__Problem to work on__.
Your output must match the records below character for character.

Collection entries

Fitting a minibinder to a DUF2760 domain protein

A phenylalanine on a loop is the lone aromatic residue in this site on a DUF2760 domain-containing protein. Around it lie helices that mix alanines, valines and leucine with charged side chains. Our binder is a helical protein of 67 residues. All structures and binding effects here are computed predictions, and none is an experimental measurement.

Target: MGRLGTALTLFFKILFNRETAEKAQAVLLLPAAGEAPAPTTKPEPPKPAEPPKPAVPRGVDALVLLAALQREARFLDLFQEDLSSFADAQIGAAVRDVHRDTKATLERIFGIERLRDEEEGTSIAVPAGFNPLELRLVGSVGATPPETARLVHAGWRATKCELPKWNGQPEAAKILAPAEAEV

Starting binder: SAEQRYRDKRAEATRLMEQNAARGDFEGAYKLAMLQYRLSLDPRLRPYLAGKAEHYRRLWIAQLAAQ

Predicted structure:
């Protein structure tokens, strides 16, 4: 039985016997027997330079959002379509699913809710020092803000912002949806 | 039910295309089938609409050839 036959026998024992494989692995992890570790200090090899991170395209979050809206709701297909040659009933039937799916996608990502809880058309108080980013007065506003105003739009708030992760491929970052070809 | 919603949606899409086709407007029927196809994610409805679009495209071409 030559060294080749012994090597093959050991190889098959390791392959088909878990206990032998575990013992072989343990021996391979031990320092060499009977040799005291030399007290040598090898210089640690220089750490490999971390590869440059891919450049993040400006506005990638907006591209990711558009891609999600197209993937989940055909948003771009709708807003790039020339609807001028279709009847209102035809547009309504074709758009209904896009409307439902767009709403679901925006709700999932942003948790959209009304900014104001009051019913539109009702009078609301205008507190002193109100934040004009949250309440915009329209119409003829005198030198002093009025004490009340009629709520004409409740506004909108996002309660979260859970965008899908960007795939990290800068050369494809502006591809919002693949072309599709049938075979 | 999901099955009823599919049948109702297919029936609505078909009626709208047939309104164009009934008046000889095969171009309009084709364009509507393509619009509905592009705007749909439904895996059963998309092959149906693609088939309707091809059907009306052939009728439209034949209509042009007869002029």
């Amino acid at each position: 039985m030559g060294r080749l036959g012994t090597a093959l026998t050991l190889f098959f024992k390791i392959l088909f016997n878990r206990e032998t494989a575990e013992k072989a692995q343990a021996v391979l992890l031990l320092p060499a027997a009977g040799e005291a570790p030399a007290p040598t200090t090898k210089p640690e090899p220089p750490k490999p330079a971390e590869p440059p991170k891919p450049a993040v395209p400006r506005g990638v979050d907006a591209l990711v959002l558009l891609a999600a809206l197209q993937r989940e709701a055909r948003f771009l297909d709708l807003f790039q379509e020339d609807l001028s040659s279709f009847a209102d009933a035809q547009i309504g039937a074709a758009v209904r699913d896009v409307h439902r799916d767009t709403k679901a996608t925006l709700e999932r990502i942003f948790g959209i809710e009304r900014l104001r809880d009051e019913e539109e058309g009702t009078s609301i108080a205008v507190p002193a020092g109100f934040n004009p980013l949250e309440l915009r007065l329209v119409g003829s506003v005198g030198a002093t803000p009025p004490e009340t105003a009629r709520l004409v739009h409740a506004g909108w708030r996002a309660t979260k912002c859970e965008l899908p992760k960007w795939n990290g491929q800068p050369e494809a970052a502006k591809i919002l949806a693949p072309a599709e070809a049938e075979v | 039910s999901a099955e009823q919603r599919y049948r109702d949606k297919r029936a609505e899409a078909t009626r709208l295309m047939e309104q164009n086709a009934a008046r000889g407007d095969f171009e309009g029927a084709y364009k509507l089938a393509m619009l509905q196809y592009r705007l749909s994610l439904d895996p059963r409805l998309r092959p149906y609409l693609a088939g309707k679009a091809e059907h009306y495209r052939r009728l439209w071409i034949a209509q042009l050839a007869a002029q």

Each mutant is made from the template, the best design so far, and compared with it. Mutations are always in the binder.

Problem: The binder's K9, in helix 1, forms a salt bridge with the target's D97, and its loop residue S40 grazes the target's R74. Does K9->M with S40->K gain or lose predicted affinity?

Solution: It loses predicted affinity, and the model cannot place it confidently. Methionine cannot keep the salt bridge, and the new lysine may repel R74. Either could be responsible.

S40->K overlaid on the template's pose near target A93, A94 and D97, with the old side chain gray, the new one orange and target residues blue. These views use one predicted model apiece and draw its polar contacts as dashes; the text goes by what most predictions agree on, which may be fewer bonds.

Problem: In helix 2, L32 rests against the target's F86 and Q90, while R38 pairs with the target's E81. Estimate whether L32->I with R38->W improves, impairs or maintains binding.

__Final answer__.
Fitting a minibinder to a DUF2760 domain protein

A phenylalanine on a loop is the lone aromatic residue in this site on a DUF2760 domain-containing protein. Around it lie helices that mix alanines, valines and leucine with charged side chains. Our binder is a helical protein of 67 residues. All structures and binding effects here are computed predictions, and none is an experimental measurement.

Target: MGRLGTALTLFFKILFNRETAEKAQAVLLLPAAGEAPAPTTKPEPPKPAEPPKPAVPRGVDALVLLAALQREARFLDLFQEDLSSFADAQIGAAVRDVHRDTKATLERIFGIERLRDEEEGTSIAVPAGFNPLELRLVGSVGATPPETARLVHAGWRATKCELPKWNGQPEAAKILAPAEAEV

Starting binder: SAEQRYRDKRAEATRLMEQNAARGDFEGAYKLAMLQYRLSLDPRLRPYLAGKAEHYRRLWIAQLAAQ

Predicted structure:
């Protein structure tokens, strides 16, 4: 039985016997027997330079959002379509699913809710020092803000912002949806 | 039910295309089938609409050839 036959026998024992494989692995992890570790200090090899991170395209979050809206709701297909040659009933039937799916996608990502809880058309108080980013007065506003105003739009708030992760491929970052070809 | 919603949606899409086709407007029927196809994610409805679009495209071409 030559060294080749012994090597093959050991190889098959390791392959088909878990206990032998575990013992072989343990021996391979031990320092060499009977040799005291030399007290040598090898210089640690220089750490490999971390590869440059891919450049993040400006506005990638907006591209990711558009891609999600197209993937989940055909948003771009709708807003790039020339609807001028279709009847209102035809547009309504074709758009209904896009409307439902767009709403679901925006709700999932942003948790959209009304900014104001009051019913539109009702009078609301205008507190002193109100934040004009949250309440915009329209119409003829005198030198002093009025004490009340009629709520004409409740506004909108996002309660979260859970965008899908960007795939990290800068050369494809502006591809919002693949072309599709049938075979 | 999901099955009823599919049948109702297919029936609505078909009626709208047939309104164009009934008046000889095969171009309009084709364009509507393509619009509905592009705007749909439904895996059963998309092959149906693609088939309707091809059907009306052939009728439209034949209509042009007869002029």
């Amino acid at each position: 039985m030559g060294r080749l036959g012994t090597a093959l026998t050991l190889f098959f024992k390791i392959l088909f016997n878990r206990e032998t494989a575990e013992k072989a692995q343990a021996v391979l992890l031990l320092p060499a027997a009977g040799e005291a570790p030399a007290p040598t200090t090898k210089p640690e090899p220089p750490k490999p330079a971390e590869p440059p991170k891919p450049a993040v395209p400006r506005g990638v979050d907006a591209l990711v959002l558009l891609a999600a809206l197209q993937r989940e709701a055909r948003f771009l297909d709708l807003f790039q379509e020339d609807l001028s040659s279709f009847a209102d009933a035809q547009i309504g039937a074709a758009v209904r699913d896009v409307h439902r799916d767009t709403k679901a996608t925006l709700e999932r990502i942003f948790g959209i809710e009304r900014l104001r809880d009051e019913e539109e058309g009702t009078s609301i108080a205008v507190p002193a020092g109100f934040n004009p980013l949250e309440l915009r007065l329209v119409g003829s506003v005198g030198a002093t803000p009025p004490e009340t105003a009629r709520l004409v739009h409740a506004g909108w708030r996002a309660t979260k912002c859970e965008l899908p992760k960007w795939n990290g491929q800068p050369e494809a970052a502006k591809i919002l949806a693949p072309a599709e070809a049938e075979v | 039910s999901a099955e009823q919603r599919y049948r109702d949606k297919r029936a609505e899409a078909t009626r709208l295309m047939e309104q164009n086709a009934a008046r000889g407007d095969f171009e309009g029927a084709y364009k509507l089938a393509m619009l509905q196809y592009r705007l749909s994610l439904d895996p059963r409805l998309r092959p149906y609409l693609a088939g309707k679009a091809e059907h009306y495209r052939r009728l439209w071409i034949a209509q042009l050839a007869a002029q």

Each mutant is made from the template, the best design so far, and compared with it. Mutations are always in the binder.

Problem: The binder's K9, in helix 1, forms a salt bridge with the target's D97, and its loop residue S40 grazes the target's R74. Does K9->M with S40->K gain or lose predicted affinity?

Solution: It loses predicted affinity, and the model cannot place it confidently. Methionine cannot keep the salt bridge, and the new lysine may repel R74. Either could be responsible.

S40->K overlaid on the template's pose near target A93, A94 and D97, with the old side chain gray, the new one orange and target residues blue. These views use one predicted model apiece and draw its polar contacts as dashes; the text goes by what most predictions agree on, which may be fewer bonds.

Problem: In helix 2, L32 rests against the target's F86 and Q90, while R38 pairs with the target's E81. Estimate whether L32->I with R38->W improves, impairs or maintains binding.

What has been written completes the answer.